• [Work order]: Reproduce exactly, and only, the lines of the material below running from the line bearing "L25F with target Y56, P57 and F110." through the line bearing "Q: Binder F25 and". Leave any pictures out.

+++++

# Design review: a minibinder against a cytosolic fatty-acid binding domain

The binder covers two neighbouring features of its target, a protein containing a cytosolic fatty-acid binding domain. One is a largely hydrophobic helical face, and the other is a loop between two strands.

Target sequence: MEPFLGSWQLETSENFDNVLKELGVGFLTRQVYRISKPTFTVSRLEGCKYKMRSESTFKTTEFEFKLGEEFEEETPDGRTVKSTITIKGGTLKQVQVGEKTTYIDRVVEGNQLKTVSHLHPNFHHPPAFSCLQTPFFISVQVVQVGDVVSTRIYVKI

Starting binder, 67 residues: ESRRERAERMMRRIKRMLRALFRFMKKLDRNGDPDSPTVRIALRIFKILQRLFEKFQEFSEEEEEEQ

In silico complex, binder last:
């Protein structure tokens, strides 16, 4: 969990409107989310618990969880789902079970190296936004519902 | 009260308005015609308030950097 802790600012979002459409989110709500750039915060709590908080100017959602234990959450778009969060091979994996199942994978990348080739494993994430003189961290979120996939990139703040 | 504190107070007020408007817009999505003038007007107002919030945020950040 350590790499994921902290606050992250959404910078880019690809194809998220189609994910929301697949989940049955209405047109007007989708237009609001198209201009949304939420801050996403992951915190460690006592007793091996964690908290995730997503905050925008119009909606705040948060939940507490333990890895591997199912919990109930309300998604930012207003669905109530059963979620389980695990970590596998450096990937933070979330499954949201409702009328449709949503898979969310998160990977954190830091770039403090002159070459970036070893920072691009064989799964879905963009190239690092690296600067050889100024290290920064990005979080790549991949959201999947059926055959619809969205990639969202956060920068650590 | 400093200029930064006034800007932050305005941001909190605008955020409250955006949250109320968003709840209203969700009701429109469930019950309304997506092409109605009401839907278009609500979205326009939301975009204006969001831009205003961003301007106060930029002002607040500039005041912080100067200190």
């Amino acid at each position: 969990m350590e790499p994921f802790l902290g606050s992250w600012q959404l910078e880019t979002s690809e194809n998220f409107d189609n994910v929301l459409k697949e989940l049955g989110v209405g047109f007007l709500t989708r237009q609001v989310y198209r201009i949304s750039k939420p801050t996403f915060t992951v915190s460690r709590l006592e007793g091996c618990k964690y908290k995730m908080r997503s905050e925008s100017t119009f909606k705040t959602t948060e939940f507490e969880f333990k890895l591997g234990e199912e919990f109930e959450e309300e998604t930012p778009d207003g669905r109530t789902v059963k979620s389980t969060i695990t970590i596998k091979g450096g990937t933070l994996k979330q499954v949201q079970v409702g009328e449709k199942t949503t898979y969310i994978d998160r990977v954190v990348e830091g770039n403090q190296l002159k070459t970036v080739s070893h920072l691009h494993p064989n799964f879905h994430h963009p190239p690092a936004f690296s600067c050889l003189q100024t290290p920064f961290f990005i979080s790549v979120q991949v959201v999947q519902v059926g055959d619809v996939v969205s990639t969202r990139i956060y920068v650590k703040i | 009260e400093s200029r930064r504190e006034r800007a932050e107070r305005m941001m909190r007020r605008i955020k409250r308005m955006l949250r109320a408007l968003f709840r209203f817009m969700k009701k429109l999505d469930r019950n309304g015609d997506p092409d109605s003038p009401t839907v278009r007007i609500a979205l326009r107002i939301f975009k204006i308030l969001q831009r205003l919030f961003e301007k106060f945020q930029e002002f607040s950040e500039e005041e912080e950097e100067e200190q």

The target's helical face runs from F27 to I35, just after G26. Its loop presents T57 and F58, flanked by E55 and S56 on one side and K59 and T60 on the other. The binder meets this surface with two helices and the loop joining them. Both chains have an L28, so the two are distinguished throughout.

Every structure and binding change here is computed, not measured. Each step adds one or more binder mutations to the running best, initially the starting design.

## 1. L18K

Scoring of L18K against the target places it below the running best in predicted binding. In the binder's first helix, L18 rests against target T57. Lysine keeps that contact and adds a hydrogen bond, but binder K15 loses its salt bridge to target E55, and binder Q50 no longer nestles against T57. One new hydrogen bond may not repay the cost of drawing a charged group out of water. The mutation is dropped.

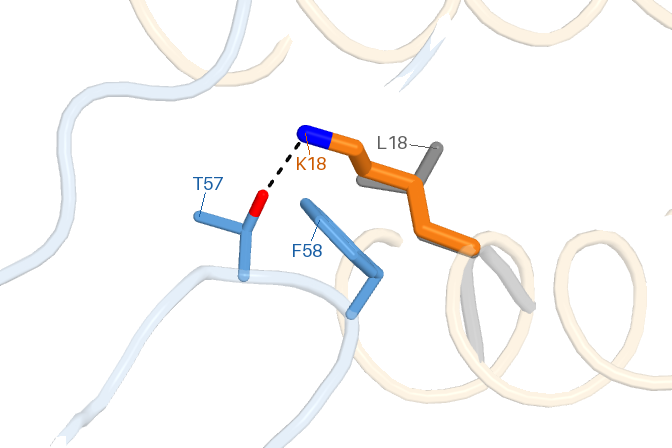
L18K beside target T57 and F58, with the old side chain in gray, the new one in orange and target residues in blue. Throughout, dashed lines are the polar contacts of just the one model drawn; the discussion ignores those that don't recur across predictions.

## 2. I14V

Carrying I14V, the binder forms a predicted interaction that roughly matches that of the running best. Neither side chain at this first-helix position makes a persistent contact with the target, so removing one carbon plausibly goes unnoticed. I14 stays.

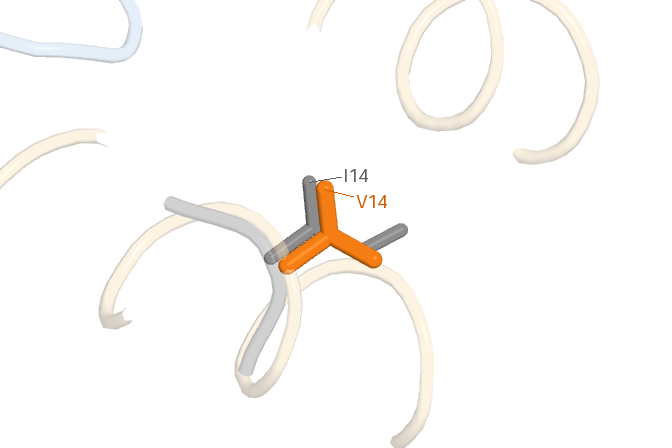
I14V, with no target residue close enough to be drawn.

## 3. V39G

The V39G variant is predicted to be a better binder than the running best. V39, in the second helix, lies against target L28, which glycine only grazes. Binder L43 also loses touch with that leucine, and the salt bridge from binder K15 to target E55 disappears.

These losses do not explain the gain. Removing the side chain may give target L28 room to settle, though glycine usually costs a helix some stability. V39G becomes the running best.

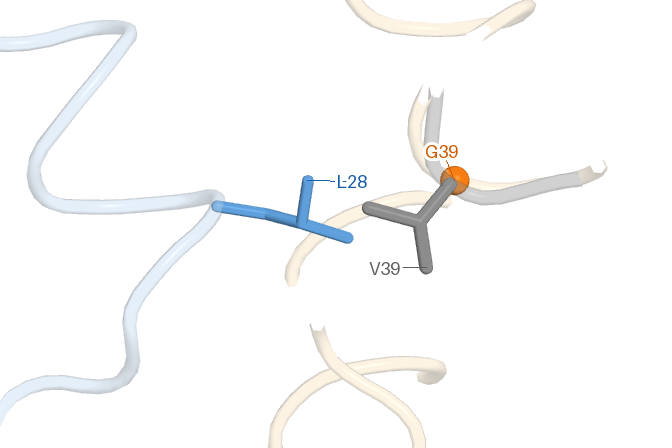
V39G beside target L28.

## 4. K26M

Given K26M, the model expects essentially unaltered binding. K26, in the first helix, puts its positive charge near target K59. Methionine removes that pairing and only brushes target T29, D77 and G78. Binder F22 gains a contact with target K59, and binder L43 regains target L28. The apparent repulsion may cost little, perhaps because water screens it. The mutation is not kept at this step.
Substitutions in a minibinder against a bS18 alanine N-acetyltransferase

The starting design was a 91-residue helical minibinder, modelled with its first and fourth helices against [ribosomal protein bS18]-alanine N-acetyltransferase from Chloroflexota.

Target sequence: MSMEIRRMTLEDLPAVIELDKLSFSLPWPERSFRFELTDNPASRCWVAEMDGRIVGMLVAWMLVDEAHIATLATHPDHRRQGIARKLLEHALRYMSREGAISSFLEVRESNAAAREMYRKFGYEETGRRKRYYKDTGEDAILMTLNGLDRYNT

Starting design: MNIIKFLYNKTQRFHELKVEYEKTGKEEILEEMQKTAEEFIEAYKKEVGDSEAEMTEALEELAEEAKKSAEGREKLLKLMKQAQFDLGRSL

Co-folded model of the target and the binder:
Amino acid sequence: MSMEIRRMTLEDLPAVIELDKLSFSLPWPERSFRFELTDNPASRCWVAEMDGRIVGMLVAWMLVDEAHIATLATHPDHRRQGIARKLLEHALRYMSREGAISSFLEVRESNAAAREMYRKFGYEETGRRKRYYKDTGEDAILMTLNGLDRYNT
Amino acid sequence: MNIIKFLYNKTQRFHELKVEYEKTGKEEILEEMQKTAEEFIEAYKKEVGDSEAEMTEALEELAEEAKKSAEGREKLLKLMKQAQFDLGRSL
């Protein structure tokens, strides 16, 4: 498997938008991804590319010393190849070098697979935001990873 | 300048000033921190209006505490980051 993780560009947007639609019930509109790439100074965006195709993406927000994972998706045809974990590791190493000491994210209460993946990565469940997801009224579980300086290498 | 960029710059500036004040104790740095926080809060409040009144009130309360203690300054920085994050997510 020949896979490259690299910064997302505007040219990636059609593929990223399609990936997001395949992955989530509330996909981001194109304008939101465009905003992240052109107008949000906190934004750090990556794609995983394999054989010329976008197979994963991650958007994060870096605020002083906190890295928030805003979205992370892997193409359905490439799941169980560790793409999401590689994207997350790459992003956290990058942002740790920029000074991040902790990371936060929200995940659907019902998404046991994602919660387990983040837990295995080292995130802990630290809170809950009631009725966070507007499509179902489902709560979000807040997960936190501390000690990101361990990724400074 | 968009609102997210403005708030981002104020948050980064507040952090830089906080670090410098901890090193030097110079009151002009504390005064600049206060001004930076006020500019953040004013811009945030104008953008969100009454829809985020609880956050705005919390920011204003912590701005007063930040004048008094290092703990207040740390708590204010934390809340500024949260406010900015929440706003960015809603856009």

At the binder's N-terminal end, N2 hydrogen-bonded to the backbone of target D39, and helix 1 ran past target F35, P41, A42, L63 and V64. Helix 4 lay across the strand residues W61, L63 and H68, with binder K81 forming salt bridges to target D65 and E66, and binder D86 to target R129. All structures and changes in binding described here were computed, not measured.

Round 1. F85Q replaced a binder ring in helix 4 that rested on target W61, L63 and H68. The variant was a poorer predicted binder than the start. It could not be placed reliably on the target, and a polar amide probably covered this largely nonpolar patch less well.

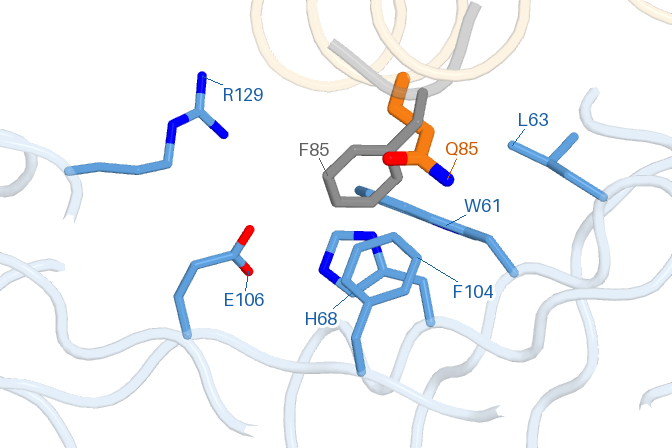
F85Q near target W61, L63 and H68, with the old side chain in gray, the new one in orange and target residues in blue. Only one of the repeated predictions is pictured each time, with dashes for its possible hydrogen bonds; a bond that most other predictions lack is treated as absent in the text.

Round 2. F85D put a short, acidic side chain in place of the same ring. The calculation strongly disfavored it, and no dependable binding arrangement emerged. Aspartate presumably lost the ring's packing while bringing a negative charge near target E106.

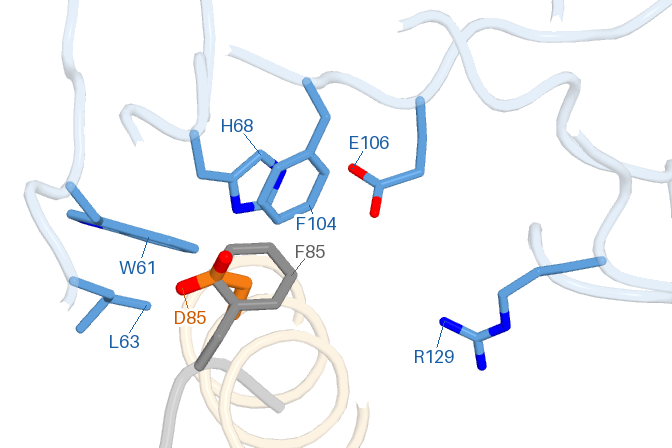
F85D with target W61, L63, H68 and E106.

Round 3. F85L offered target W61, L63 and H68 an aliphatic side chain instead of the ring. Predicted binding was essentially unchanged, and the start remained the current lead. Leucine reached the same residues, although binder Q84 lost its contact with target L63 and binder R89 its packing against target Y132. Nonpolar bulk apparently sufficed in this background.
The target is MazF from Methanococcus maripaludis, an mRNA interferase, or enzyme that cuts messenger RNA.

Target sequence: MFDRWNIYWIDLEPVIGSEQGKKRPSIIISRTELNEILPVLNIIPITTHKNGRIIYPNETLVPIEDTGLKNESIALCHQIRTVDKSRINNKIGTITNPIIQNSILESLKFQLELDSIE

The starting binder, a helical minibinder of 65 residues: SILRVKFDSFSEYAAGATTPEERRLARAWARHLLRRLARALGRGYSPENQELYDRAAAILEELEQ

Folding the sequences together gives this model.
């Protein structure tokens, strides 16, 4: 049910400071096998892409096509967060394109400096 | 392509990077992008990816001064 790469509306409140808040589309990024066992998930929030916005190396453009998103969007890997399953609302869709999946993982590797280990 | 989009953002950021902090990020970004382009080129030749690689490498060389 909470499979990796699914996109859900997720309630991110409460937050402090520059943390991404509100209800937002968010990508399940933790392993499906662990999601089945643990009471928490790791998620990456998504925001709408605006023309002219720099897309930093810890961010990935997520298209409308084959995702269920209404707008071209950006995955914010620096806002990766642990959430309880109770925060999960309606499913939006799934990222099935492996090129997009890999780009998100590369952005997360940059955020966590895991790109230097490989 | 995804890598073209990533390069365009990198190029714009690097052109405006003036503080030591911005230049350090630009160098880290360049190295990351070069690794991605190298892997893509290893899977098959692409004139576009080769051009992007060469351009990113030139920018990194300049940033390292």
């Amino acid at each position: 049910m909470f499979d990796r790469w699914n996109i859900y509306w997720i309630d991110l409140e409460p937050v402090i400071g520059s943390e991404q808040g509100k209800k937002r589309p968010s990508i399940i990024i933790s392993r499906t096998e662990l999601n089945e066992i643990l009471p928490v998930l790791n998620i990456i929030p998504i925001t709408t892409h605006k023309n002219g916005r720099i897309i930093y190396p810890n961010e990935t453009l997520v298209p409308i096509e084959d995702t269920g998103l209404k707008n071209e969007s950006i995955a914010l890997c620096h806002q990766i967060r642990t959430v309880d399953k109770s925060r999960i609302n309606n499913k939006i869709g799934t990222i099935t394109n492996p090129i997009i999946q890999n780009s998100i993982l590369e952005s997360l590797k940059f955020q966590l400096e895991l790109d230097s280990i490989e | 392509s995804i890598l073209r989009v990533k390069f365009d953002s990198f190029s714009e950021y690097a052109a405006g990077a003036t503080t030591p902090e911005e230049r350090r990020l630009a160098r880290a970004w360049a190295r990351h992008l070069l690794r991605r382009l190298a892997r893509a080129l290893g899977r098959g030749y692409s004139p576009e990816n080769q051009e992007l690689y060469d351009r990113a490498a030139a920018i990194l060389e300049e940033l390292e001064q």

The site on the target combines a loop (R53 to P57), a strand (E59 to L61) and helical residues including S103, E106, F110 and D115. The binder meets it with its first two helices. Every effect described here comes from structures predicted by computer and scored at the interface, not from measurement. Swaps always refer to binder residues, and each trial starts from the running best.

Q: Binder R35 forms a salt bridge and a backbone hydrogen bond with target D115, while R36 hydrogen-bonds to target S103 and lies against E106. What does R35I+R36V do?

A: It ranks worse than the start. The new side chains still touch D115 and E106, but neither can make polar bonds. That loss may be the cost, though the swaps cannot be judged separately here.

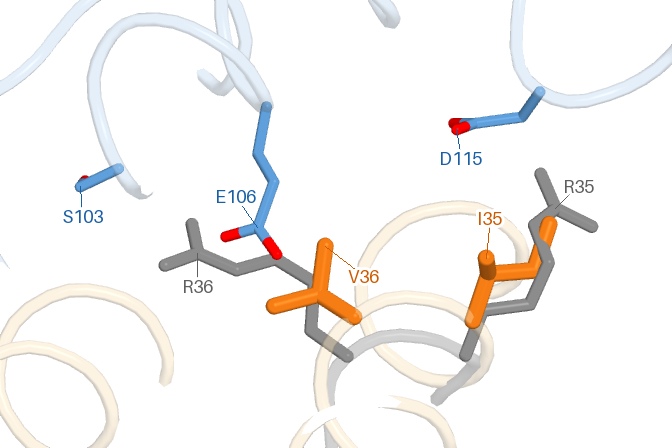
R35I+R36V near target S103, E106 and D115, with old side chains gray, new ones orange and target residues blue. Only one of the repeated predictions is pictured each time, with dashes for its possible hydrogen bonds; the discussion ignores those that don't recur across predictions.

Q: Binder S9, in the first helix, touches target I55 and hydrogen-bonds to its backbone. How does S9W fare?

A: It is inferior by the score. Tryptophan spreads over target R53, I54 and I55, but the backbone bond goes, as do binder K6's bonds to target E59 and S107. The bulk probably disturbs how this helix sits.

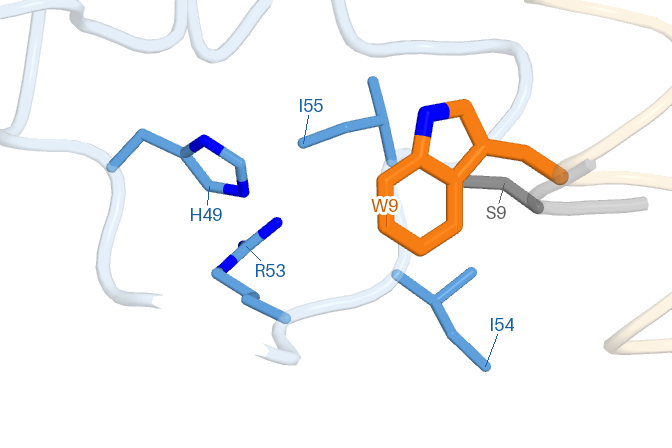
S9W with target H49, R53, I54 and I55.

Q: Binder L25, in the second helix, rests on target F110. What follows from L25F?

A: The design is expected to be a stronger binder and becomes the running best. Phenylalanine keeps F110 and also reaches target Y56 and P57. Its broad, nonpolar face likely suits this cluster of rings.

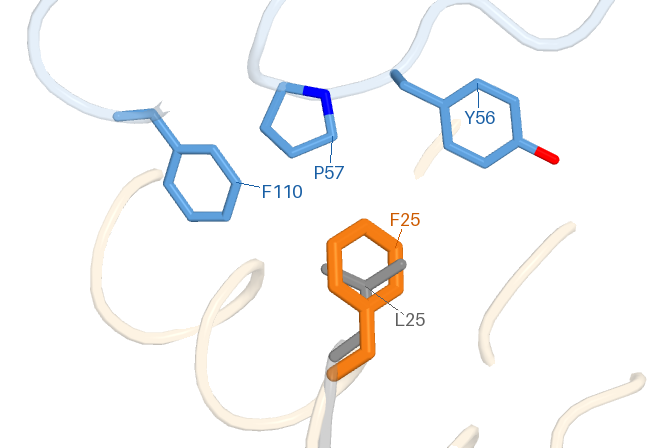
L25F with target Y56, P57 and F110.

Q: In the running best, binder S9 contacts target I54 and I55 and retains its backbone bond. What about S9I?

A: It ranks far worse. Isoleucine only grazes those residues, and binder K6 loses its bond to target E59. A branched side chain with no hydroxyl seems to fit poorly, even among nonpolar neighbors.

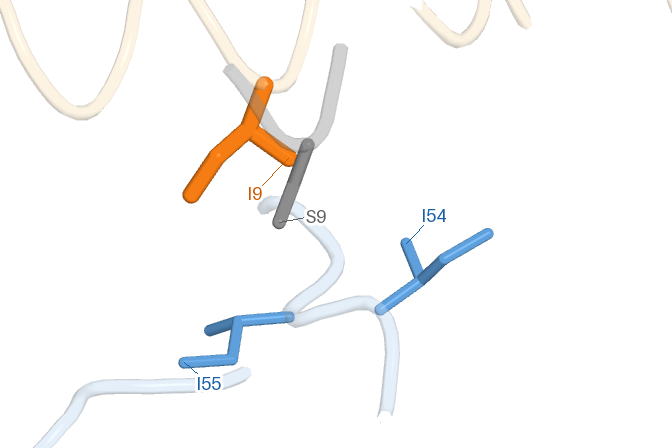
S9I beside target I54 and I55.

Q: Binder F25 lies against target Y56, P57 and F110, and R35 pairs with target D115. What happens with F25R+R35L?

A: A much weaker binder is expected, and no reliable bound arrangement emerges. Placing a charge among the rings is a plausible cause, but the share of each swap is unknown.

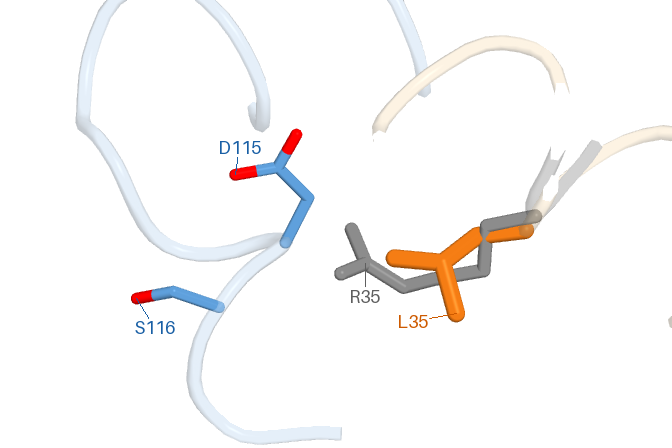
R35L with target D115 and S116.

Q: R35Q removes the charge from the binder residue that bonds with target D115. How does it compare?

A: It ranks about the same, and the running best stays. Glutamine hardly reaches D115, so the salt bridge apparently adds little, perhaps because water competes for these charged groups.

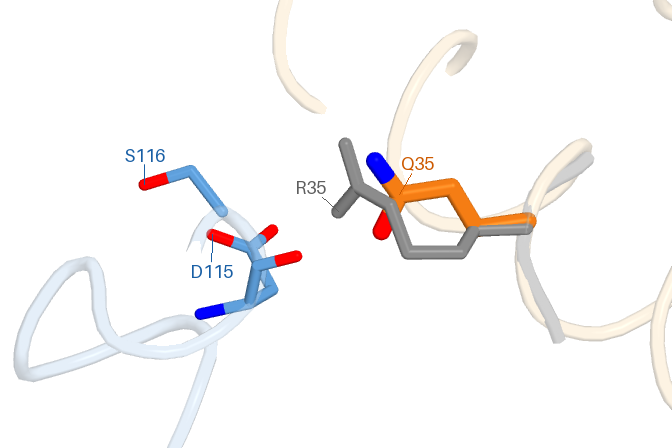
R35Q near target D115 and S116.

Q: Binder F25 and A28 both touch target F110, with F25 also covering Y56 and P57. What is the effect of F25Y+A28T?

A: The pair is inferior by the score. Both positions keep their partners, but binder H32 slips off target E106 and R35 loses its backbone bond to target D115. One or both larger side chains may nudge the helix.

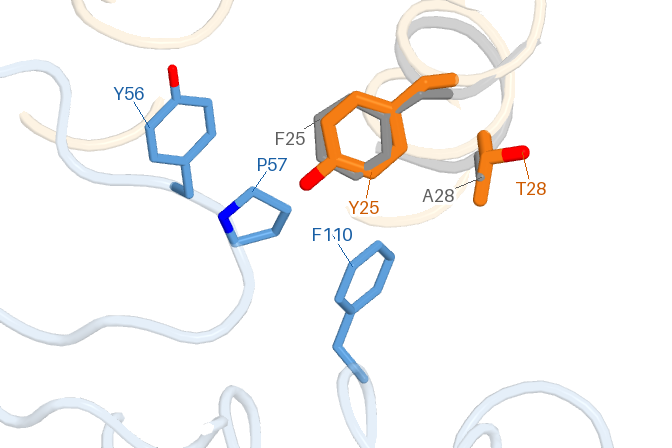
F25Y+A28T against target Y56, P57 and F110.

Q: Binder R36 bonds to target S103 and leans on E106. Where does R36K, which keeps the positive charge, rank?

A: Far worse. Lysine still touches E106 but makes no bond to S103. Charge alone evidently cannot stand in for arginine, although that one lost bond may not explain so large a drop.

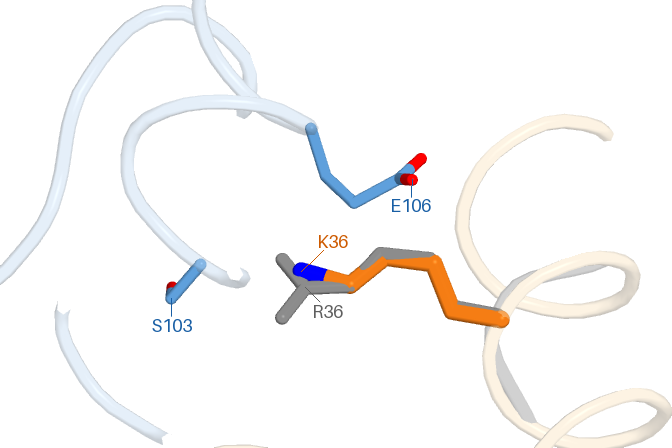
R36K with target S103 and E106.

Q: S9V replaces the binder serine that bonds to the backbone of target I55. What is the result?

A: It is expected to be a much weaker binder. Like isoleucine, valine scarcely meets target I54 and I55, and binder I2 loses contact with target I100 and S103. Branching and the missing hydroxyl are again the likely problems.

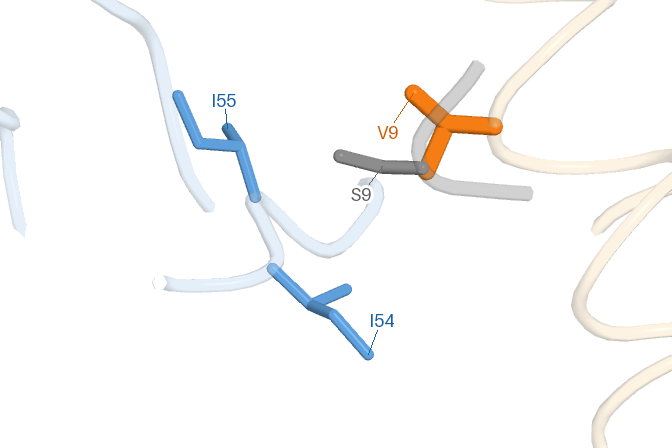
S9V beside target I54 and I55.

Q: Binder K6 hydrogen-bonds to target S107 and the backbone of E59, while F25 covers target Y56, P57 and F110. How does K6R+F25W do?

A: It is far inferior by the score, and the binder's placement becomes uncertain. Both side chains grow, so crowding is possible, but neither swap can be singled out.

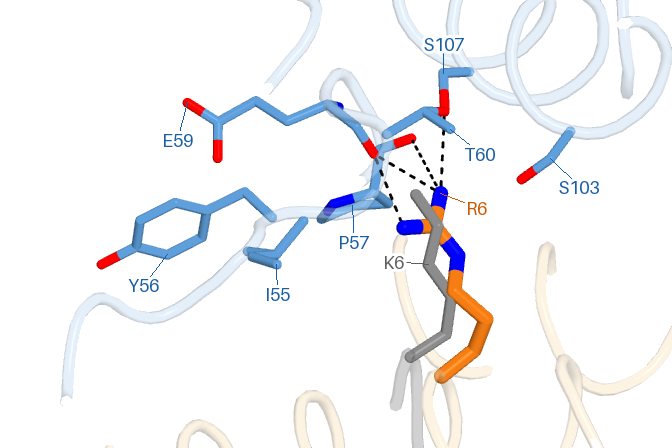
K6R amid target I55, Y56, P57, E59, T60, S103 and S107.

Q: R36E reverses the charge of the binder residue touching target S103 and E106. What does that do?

+++++

• [Exercise response]:
L25F with target Y56, P57 and F110.

Q: In the running best, binder S9 contacts target I54 and I55 and retains its backbone bond. What about S9I?

A: It ranks far worse. Isoleucine only grazes those residues, and binder K6 loses its bond to target E59. A branched side chain with no hydroxyl seems to fit poorly, even among nonpolar neighbors.

S9I beside target I54 and I55.

Q: Binder F25 lies against target Y56, P57 and F110, and R35 pairs with target D115. What happens with F25R+R35L?

A: A much weaker binder is expected, and no reliable bound arrangement emerges. Placing a charge among the rings is a plausible cause, but the share of each swap is unknown.

R35L with target D115 and S116.

Q: R35Q removes the charge from the binder residue that bonds with target D115. How does it compare?

A: It ranks about the same, and the running best stays. Glutamine hardly reaches D115, so the salt bridge apparently adds little, perhaps because water competes for these charged groups.

R35Q near target D115 and S116.

Q: Binder F25 and A28 both touch target F110, with F25 also covering Y56 and P57. What is the effect of F25Y+A28T?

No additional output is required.